Woman indicted after 44 deceased dogs found in NJ home; 162 dogs rescued

Donna Roberts, 66, was indicted on animal cruelty charges after hundreds of dogs were found amid deplorable conditions in her New Jersey home. ( New Jersey State Police, Lindsay Sanator via Monmouth County SPCA )

A New Jersey woman has been indicted on animal cruelty charges after prosecutors say she kept more than 200 dogs in deplorable and inhumane conditions at her Burlington County home.

Donna Roberts, 66, of Shamong Township, was indicted Tuesday on eight counts of third-degree animal cruelty resulting in death or bodily injury.

Detectives responded to Roberts' home on Oakshade Road in December 2018 to assist the Burlington County Health Department with an inspection. Upon their arrival, detectives said they were met with evidence of widespread animal cruelty.

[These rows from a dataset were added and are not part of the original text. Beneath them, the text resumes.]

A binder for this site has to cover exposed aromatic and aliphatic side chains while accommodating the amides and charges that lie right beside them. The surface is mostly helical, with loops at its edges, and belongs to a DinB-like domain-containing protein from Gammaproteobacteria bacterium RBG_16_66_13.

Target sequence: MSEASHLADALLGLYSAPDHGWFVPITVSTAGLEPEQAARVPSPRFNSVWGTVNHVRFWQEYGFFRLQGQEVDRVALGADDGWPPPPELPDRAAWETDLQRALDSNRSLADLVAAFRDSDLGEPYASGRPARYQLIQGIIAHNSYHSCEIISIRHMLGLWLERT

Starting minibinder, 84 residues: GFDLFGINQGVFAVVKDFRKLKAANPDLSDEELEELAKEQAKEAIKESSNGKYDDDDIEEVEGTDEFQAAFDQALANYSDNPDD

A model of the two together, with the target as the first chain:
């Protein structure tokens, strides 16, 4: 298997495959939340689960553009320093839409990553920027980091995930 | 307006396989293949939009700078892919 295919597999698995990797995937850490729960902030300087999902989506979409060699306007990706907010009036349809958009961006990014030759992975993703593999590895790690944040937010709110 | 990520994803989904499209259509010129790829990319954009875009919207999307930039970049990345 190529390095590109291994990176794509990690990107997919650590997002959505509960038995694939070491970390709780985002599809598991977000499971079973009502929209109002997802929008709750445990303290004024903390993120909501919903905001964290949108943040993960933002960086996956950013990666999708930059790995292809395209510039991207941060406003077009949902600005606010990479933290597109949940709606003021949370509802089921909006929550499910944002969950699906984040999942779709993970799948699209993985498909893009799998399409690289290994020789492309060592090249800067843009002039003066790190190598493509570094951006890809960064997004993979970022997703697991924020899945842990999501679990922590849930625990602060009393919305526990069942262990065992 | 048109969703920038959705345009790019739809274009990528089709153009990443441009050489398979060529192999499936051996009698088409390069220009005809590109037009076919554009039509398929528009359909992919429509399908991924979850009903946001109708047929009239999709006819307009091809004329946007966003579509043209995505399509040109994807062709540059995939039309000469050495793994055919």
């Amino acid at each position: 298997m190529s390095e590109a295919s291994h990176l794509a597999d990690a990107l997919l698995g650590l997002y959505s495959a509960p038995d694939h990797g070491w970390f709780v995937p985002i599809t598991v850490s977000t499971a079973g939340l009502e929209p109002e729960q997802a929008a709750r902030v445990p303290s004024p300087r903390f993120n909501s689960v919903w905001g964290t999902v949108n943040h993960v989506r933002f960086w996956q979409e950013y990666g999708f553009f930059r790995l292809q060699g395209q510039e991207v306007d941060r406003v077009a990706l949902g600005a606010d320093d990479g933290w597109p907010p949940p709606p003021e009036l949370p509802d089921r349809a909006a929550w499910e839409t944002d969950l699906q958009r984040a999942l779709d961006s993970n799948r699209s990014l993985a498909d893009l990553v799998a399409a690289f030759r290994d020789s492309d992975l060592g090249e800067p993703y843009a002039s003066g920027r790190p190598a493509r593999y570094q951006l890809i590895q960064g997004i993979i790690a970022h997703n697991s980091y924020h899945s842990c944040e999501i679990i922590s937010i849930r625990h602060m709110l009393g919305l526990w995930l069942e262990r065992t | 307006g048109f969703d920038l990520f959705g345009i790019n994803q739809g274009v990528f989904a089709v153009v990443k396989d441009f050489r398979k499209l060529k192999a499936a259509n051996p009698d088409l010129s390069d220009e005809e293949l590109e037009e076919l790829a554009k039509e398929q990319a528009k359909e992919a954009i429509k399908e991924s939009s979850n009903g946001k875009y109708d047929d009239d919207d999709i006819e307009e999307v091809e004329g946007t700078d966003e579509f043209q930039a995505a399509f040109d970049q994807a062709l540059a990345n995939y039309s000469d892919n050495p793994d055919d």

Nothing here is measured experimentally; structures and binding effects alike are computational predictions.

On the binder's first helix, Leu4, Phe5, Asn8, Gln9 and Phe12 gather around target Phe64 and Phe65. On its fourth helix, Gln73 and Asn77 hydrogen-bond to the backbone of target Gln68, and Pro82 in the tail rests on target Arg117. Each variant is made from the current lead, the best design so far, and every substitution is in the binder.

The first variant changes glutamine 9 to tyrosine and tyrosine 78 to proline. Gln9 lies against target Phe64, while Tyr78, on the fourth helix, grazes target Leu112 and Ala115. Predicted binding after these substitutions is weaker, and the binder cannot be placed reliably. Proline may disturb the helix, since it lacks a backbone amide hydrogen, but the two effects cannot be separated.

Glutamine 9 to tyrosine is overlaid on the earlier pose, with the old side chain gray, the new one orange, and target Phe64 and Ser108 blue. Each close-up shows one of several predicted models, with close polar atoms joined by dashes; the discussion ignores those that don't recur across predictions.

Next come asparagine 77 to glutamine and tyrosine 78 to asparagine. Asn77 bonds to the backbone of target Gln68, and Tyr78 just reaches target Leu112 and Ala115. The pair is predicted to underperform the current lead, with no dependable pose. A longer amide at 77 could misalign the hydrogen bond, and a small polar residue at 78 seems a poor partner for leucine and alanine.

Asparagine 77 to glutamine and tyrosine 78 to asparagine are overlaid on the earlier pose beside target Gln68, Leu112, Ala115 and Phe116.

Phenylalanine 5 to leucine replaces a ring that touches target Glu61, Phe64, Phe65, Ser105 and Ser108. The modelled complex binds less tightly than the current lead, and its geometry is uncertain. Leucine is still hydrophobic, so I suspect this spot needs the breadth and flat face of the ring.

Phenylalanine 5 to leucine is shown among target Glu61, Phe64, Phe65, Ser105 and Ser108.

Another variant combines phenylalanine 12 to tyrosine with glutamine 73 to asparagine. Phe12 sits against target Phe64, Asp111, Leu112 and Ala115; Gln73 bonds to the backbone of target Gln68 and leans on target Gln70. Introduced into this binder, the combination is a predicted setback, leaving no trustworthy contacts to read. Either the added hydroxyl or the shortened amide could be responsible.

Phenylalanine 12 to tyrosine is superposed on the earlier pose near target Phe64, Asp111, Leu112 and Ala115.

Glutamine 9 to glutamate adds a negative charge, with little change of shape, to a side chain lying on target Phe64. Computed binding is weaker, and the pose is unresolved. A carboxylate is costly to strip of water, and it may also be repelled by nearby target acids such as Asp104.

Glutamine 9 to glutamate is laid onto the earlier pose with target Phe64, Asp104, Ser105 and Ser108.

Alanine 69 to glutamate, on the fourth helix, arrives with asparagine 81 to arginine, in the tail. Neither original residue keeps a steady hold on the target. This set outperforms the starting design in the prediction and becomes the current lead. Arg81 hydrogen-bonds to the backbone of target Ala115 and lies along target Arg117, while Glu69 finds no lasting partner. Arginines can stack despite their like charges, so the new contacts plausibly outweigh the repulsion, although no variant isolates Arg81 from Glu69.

Investigators discovered 162 living dogs on the property. Forty-four others were found deceased, individually packaged in plastic bags and stored in freezers throughout the home.

"The dogs were found to be, both inside and outside, living in their own waste," said Det. Ian Fenkel.

RELATED: Woman charged after 44 deceased dogs found in NJ home; 162 dogs rescued

Rescue workers donned hazmat suits to recover dogs with overgrown nails and matted fur from the property.

The odor of animal feces and ammonia reportedly permeated the home, causing several responders to experience dizziness and nausea. Camden County's Animal Welfare Association cited an "overwhelming amount of fleas" and "urine-filled newspapers" that acted as bedding for the dogs.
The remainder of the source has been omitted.